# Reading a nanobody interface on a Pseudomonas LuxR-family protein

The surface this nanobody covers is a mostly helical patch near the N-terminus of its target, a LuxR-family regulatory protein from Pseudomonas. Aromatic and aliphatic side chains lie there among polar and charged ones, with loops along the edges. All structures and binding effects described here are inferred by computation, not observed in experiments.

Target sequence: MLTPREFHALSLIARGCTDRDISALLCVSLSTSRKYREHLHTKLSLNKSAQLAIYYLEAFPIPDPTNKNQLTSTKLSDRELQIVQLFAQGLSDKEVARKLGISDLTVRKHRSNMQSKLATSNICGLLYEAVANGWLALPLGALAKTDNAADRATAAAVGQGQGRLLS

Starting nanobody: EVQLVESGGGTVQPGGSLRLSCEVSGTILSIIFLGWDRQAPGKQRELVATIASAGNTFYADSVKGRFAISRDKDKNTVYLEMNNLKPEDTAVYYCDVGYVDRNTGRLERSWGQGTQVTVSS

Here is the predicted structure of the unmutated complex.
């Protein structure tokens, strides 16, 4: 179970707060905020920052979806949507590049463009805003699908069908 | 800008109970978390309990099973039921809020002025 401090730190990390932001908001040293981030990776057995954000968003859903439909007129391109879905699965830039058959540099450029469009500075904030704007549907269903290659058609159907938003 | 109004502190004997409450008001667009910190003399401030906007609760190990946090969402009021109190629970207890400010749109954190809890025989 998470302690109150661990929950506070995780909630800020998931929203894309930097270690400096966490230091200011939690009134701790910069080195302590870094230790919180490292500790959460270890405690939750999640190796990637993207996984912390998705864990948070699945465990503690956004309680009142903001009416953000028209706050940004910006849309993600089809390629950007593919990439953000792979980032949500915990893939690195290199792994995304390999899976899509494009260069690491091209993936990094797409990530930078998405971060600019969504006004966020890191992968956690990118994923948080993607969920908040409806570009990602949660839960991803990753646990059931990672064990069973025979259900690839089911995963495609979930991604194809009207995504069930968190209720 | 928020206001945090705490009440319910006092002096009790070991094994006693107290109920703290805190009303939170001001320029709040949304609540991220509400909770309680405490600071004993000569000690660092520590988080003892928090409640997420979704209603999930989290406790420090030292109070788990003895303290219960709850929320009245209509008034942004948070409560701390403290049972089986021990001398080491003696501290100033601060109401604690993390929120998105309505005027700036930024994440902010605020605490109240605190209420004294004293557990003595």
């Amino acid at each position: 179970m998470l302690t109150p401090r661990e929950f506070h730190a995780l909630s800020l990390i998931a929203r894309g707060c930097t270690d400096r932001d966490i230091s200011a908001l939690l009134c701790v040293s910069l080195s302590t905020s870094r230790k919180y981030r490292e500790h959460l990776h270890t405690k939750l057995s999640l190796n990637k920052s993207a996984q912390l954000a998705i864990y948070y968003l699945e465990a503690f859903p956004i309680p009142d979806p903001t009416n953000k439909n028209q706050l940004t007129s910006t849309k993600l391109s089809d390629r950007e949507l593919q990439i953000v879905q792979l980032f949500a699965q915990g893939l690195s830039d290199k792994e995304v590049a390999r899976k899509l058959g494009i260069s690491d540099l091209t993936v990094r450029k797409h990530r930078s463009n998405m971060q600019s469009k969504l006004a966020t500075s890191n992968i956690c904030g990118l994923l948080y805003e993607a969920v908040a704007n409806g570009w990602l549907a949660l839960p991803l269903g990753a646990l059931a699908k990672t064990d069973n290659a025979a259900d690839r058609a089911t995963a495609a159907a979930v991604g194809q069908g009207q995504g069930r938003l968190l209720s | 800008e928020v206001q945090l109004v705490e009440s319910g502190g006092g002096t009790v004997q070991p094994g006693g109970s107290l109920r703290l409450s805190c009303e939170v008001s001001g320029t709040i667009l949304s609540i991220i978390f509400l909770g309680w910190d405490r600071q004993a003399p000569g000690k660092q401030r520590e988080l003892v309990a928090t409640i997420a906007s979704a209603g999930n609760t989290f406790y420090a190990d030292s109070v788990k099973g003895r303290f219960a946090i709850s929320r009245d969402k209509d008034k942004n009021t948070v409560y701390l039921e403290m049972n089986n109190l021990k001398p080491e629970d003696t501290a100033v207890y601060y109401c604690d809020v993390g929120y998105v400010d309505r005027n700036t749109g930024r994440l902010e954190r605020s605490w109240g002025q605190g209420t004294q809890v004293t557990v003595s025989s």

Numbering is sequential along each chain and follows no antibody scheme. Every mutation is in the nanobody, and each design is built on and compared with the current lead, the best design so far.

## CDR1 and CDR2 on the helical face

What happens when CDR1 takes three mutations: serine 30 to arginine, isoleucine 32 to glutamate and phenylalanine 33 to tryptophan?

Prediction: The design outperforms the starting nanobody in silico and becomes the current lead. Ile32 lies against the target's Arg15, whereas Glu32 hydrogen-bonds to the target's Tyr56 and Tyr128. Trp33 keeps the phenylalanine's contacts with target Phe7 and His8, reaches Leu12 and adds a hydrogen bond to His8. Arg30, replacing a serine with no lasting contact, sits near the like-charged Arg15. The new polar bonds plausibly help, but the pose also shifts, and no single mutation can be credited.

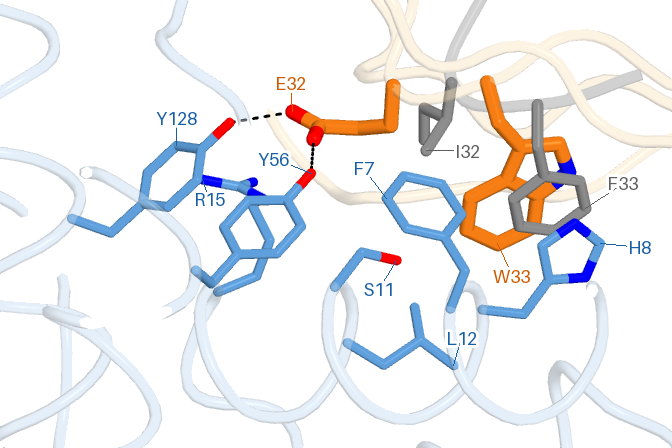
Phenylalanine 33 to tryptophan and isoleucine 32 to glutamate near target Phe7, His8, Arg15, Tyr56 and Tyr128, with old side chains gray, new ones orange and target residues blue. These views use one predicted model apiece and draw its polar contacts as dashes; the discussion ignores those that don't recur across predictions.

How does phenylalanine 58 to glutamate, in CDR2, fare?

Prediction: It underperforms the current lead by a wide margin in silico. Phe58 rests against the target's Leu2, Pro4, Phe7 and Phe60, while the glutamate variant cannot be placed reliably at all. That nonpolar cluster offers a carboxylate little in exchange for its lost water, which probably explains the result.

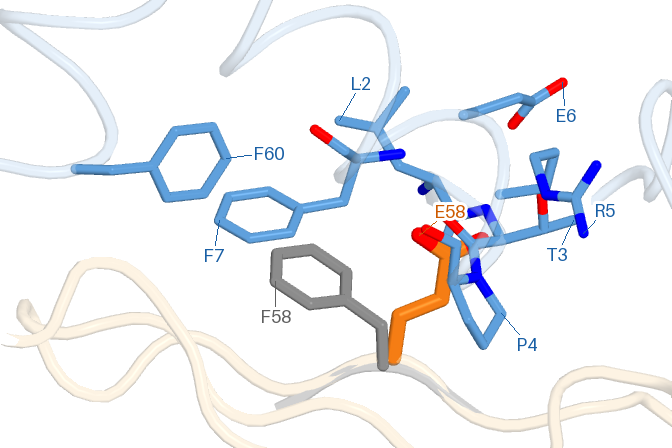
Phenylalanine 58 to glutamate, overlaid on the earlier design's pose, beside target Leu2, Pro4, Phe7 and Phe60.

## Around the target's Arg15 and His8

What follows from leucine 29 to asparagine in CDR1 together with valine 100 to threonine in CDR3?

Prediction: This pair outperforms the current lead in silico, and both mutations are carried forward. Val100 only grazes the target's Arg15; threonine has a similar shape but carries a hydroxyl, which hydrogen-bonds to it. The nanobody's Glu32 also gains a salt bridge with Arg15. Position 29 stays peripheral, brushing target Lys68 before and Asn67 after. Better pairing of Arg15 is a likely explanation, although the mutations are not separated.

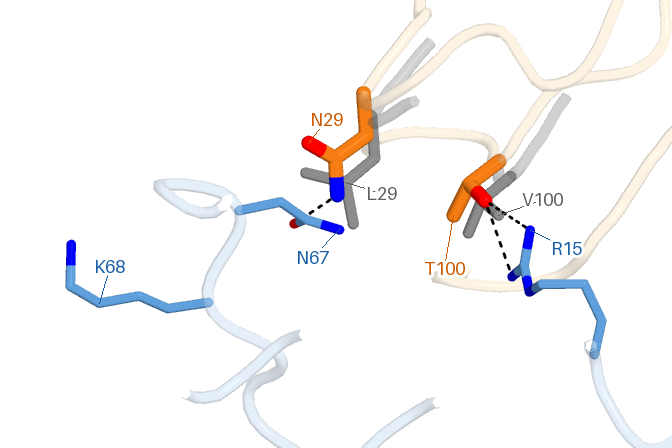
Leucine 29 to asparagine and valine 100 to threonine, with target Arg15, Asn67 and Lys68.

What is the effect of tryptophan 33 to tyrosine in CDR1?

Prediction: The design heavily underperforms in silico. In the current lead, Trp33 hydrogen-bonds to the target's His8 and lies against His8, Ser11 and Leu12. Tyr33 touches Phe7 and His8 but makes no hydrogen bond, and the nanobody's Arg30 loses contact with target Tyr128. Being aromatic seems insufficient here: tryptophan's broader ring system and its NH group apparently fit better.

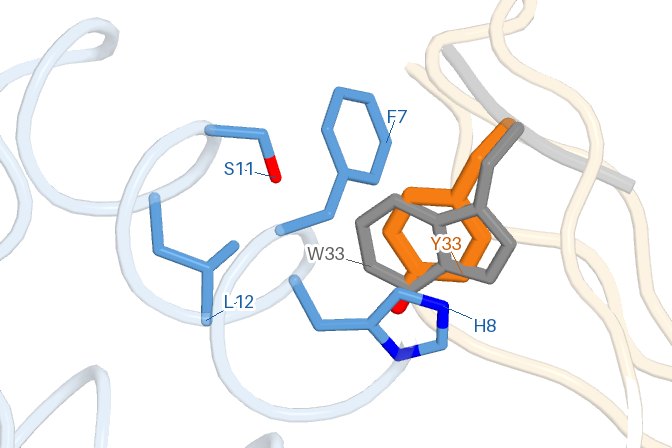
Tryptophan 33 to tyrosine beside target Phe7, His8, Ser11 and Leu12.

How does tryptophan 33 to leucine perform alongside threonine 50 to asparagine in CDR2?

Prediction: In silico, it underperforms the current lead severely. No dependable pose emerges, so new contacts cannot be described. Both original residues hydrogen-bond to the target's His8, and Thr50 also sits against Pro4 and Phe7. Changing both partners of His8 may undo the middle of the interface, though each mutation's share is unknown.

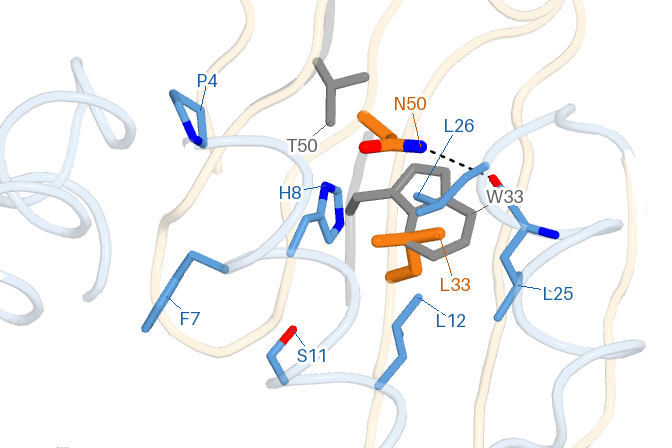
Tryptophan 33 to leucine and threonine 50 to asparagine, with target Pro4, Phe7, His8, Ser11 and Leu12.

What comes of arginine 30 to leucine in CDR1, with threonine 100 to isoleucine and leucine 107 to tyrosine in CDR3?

=-=-=-=-=

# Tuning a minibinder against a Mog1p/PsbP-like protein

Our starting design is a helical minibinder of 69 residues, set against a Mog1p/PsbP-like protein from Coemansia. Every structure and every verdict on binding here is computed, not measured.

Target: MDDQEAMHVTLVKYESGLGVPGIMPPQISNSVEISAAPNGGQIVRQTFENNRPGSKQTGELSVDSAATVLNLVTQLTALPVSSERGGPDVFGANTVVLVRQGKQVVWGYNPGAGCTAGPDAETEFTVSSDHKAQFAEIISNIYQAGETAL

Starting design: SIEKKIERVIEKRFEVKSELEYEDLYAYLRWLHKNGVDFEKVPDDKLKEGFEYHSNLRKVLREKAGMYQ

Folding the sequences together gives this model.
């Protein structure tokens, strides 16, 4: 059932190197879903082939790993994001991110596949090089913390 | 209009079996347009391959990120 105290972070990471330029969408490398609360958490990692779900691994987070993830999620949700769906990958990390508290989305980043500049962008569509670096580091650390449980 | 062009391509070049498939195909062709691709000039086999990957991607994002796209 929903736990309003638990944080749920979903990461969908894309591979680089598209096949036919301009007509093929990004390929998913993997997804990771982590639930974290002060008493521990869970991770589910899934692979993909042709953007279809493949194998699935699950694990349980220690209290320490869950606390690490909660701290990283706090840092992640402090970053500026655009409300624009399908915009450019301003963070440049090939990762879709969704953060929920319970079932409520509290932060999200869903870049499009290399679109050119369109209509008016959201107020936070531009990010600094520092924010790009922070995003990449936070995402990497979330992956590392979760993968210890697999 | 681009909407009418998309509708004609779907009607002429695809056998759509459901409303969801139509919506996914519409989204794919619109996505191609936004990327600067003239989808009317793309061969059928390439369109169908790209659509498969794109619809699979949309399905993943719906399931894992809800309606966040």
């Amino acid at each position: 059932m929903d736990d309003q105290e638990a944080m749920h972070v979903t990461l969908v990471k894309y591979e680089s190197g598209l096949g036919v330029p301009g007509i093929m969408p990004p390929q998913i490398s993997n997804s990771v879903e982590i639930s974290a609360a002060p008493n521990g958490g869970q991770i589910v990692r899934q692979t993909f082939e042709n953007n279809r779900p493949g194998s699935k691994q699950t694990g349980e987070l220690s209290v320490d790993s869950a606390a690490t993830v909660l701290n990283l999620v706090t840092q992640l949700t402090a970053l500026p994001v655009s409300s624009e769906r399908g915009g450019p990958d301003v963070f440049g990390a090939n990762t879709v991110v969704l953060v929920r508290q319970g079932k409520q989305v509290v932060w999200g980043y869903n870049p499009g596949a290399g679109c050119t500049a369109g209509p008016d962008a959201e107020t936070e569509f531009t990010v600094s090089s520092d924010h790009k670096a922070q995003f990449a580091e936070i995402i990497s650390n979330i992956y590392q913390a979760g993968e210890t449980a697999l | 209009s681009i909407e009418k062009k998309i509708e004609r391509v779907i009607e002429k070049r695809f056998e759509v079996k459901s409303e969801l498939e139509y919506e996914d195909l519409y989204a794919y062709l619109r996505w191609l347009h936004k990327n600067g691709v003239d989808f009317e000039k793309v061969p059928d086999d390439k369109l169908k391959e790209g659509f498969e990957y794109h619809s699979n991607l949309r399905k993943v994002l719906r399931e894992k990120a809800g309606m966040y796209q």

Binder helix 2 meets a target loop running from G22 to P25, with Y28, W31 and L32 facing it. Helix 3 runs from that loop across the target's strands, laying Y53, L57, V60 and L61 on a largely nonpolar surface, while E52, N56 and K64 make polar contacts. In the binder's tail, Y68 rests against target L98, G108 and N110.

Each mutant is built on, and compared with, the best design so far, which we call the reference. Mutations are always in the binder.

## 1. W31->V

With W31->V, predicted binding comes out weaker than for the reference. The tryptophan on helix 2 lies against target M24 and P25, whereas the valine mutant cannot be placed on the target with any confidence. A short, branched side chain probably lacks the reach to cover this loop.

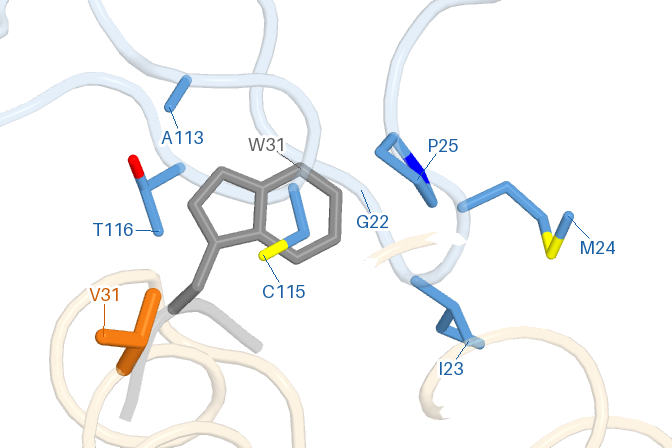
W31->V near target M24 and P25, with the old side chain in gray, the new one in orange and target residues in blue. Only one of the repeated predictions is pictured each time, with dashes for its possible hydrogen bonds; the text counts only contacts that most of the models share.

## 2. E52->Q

=-=-=-=-=

All lines holding the word "beside" must be copied from the data.

REPLY TO THE EXERCISE:
Phenylalanine 58 to glutamate, overlaid on the earlier design's pose, beside target Leu2, Pro4, Phe7 and Phe60.
Tryptophan 33 to tyrosine beside target Phe7, His8, Ser11 and Leu12.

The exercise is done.